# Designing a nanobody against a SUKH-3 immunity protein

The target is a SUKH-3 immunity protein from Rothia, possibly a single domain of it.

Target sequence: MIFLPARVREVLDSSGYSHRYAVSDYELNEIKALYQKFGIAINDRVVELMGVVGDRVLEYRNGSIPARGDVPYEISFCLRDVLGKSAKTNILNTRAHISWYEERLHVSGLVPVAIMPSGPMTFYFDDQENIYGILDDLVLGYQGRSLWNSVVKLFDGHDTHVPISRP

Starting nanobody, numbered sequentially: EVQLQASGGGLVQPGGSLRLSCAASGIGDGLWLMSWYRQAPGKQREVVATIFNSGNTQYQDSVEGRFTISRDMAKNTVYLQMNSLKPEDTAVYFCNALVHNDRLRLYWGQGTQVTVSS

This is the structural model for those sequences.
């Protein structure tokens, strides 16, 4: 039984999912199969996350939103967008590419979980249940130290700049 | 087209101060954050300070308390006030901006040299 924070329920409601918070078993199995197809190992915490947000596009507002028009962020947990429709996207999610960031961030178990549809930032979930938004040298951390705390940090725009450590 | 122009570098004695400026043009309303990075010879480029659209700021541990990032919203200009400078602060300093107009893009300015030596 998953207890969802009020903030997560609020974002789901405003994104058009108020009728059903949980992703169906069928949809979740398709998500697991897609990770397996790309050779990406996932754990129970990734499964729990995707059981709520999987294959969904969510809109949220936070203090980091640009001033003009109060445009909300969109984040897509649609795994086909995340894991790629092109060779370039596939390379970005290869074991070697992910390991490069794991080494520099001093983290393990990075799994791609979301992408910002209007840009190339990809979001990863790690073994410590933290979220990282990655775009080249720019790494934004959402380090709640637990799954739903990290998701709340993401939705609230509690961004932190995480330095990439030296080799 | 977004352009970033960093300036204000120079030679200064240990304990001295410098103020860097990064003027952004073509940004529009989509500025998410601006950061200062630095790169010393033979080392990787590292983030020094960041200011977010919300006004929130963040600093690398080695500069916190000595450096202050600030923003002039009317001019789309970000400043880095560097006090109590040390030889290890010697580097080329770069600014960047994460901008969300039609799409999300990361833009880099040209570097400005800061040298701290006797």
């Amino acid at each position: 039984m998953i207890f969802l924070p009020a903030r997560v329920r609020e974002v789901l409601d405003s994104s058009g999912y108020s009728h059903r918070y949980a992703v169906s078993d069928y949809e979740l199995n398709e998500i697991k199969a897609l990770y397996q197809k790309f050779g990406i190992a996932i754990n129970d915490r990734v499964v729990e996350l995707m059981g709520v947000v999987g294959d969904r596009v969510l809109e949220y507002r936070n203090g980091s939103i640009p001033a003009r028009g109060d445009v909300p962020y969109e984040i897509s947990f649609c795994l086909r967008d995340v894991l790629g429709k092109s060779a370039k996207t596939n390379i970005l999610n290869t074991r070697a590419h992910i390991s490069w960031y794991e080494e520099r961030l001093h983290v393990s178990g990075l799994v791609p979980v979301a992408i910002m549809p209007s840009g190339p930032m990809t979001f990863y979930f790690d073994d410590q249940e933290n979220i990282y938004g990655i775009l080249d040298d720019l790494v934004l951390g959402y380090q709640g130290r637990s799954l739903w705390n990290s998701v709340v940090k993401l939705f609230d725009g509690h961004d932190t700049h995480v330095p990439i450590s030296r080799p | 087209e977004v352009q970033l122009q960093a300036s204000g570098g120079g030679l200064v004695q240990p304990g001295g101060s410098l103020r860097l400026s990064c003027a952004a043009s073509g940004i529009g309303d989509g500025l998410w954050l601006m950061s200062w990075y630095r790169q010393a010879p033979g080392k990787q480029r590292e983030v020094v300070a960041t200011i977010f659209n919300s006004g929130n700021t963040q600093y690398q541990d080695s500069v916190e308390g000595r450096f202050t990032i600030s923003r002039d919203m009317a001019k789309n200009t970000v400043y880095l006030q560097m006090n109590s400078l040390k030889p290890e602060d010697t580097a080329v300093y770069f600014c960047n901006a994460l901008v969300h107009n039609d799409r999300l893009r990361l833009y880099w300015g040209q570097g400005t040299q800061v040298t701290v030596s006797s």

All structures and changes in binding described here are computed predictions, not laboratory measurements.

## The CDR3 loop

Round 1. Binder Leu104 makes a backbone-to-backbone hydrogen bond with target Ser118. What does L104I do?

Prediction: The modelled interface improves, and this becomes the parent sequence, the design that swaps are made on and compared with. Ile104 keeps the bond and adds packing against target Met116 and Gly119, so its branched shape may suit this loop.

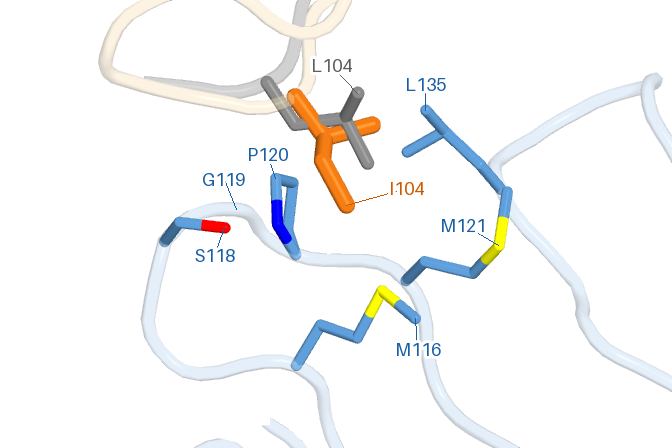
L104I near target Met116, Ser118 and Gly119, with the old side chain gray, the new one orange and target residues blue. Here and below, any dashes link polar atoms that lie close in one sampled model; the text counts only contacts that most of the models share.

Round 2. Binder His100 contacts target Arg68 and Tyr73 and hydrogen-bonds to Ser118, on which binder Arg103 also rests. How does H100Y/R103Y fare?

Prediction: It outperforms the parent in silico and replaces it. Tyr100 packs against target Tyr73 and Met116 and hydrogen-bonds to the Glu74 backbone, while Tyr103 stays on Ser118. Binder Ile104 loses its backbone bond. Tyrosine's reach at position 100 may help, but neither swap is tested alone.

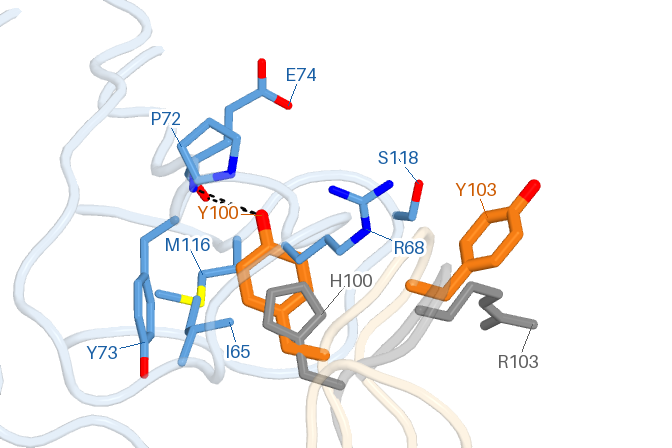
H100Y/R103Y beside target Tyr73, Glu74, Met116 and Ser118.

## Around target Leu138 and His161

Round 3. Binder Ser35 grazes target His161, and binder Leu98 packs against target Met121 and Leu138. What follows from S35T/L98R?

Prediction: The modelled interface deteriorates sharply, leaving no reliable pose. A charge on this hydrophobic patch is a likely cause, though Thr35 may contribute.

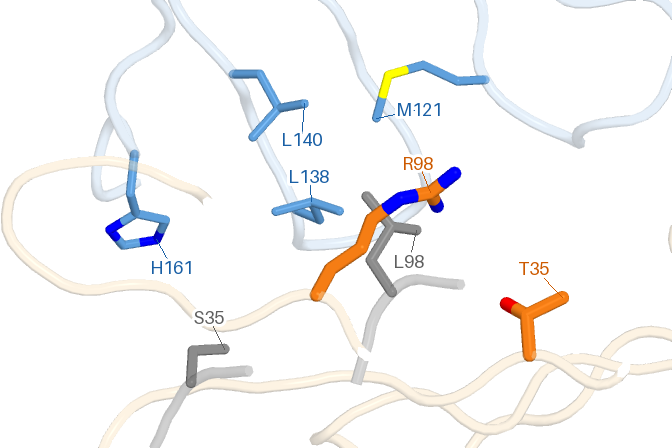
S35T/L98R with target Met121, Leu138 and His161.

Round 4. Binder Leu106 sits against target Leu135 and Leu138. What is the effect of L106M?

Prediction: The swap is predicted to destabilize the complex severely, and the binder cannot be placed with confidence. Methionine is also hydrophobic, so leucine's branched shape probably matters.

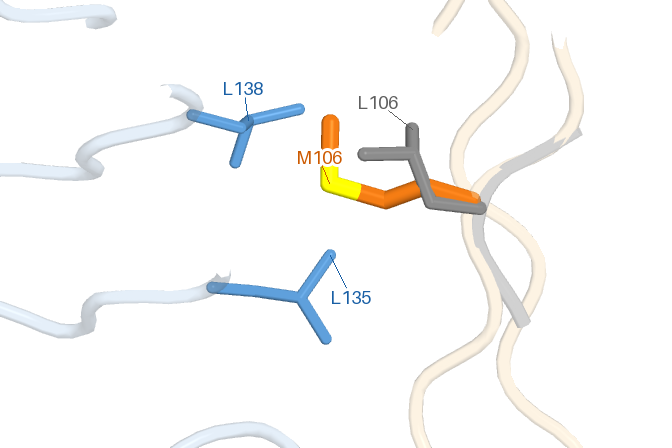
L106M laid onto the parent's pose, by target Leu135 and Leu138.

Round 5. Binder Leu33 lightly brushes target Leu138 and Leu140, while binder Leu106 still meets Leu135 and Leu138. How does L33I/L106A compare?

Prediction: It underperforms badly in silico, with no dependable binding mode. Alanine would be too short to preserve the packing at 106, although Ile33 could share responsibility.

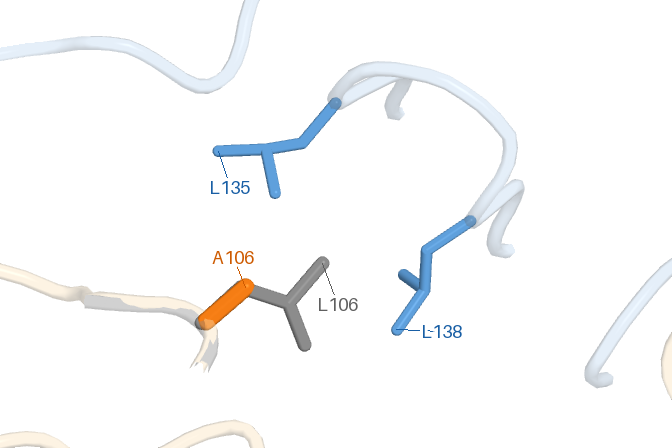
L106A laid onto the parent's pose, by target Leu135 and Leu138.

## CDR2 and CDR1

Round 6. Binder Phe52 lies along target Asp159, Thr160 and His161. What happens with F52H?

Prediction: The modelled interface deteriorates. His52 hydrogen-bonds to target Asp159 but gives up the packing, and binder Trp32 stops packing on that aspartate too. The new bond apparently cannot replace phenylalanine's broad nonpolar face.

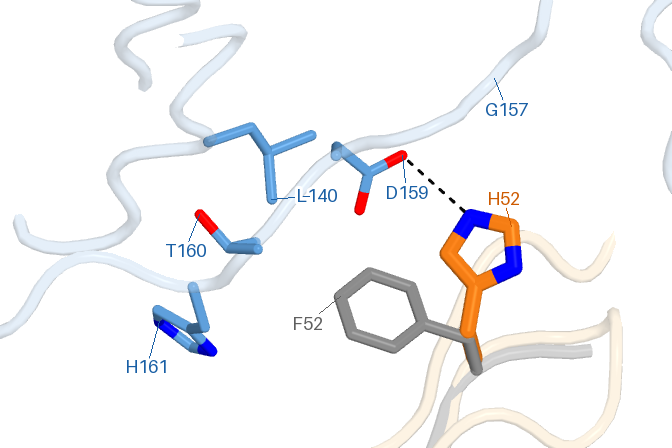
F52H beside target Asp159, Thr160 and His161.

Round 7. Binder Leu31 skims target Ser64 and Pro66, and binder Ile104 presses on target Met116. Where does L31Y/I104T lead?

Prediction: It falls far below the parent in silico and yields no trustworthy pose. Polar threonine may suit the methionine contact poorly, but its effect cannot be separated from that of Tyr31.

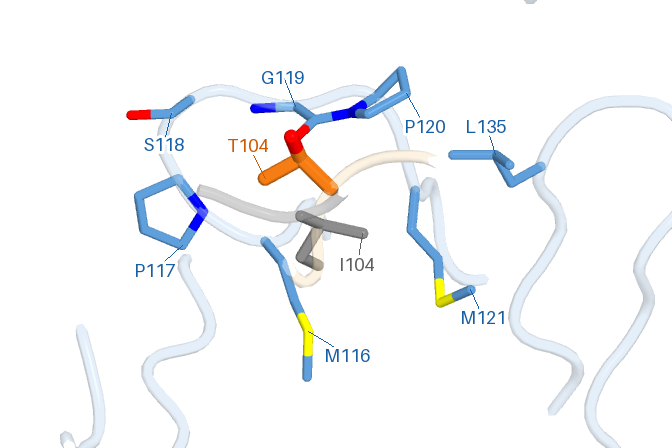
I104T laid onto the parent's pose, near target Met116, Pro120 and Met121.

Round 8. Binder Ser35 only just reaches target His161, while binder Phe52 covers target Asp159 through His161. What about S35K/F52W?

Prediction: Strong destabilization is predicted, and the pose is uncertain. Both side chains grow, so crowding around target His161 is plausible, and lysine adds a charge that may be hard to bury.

Aim of the exercise: Make a list of all lines in the data that contain "nanobody".

Final answer:
# Designing a nanobody against a SUKH-3 immunity protein
Starting nanobody, numbered sequentially: EVQLQASGGGLVQPGGSLRLSCAASGIGDGLWLMSWYRQAPGKQREVVATIFNSGNTQYQDSVEGRFTISRDMAKNTVYLQMNSLKPEDTAVYFCNALVHNDRLRLYWGQGTQVTVSS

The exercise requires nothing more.